Dataset items
######
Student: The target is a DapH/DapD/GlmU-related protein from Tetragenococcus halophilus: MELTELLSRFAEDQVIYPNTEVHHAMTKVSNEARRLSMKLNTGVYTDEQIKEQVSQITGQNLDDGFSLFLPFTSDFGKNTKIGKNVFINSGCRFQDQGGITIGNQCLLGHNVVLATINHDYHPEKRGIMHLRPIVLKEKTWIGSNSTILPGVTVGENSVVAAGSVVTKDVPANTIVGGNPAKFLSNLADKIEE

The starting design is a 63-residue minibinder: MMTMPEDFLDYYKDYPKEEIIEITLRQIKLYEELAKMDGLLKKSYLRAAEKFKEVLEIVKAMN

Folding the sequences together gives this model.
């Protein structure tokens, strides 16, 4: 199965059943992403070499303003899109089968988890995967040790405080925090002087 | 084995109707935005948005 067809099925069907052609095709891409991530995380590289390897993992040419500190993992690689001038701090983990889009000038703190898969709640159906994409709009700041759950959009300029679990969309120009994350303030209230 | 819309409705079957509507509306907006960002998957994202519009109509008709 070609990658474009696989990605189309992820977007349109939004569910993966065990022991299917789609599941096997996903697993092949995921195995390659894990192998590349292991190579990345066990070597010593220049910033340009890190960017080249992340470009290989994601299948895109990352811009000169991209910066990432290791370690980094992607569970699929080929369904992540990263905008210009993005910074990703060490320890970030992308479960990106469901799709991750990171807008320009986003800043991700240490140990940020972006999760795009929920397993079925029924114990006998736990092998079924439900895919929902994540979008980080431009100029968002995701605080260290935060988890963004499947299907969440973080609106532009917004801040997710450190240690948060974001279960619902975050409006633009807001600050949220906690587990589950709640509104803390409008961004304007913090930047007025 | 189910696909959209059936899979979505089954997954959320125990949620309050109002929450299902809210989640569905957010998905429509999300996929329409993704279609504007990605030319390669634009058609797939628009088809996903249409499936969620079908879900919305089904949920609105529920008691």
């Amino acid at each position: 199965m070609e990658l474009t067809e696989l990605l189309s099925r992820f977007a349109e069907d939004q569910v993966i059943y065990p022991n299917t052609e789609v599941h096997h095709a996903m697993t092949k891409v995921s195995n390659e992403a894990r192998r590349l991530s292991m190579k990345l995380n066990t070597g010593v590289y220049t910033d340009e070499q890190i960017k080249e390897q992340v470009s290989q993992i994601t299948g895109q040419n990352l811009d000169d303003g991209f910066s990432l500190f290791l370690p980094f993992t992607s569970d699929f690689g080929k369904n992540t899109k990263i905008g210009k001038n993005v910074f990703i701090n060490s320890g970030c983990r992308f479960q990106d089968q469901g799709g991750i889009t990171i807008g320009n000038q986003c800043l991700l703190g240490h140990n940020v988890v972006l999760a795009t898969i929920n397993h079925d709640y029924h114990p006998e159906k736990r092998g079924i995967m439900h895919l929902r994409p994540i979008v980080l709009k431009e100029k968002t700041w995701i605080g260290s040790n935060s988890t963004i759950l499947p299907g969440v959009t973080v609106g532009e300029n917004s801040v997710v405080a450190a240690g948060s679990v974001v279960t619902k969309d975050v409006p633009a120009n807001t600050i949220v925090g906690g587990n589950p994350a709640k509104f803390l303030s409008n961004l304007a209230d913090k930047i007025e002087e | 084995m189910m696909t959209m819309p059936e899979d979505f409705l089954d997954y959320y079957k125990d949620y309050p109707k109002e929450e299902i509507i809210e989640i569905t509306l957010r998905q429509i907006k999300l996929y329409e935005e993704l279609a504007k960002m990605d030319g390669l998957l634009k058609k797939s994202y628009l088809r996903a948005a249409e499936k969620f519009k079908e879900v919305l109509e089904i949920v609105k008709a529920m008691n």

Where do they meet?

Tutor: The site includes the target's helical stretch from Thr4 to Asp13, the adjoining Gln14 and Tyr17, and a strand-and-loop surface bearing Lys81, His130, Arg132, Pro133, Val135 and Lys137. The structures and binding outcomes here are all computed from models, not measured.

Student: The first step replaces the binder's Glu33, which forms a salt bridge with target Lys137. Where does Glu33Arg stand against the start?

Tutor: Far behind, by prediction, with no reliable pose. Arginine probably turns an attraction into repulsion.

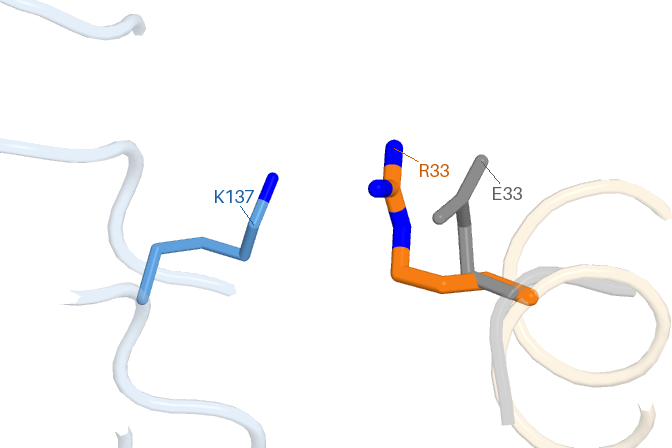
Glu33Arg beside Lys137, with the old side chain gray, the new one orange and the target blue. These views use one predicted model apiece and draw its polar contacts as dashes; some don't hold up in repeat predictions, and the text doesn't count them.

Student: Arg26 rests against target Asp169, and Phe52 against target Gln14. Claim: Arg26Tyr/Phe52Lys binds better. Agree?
######
Precisely those lines above that run from the line with "Where do they meet?" up to and including the line with "Glu33Arg beside Lys137, with" are to be set down, with the pictures omitted.

Where do they meet?

Tutor: The site includes the target's helical stretch from Thr4 to Asp13, the adjoining Gln14 and Tyr17, and a strand-and-loop surface bearing Lys81, His130, Arg132, Pro133, Val135 and Lys137. The structures and binding outcomes here are all computed from models, not measured.

Student: The first step replaces the binder's Glu33, which forms a salt bridge with target Lys137. Where does Glu33Arg stand against the start?

Tutor: Far behind, by prediction, with no reliable pose. Arginine probably turns an attraction into repulsion.

Glu33Arg beside Lys137, with the old side chain gray, the new one orange and the target blue. These views use one predicted model apiece and draw its polar contacts as dashes; some don't hold up in repeat predictions, and the text doesn't count them.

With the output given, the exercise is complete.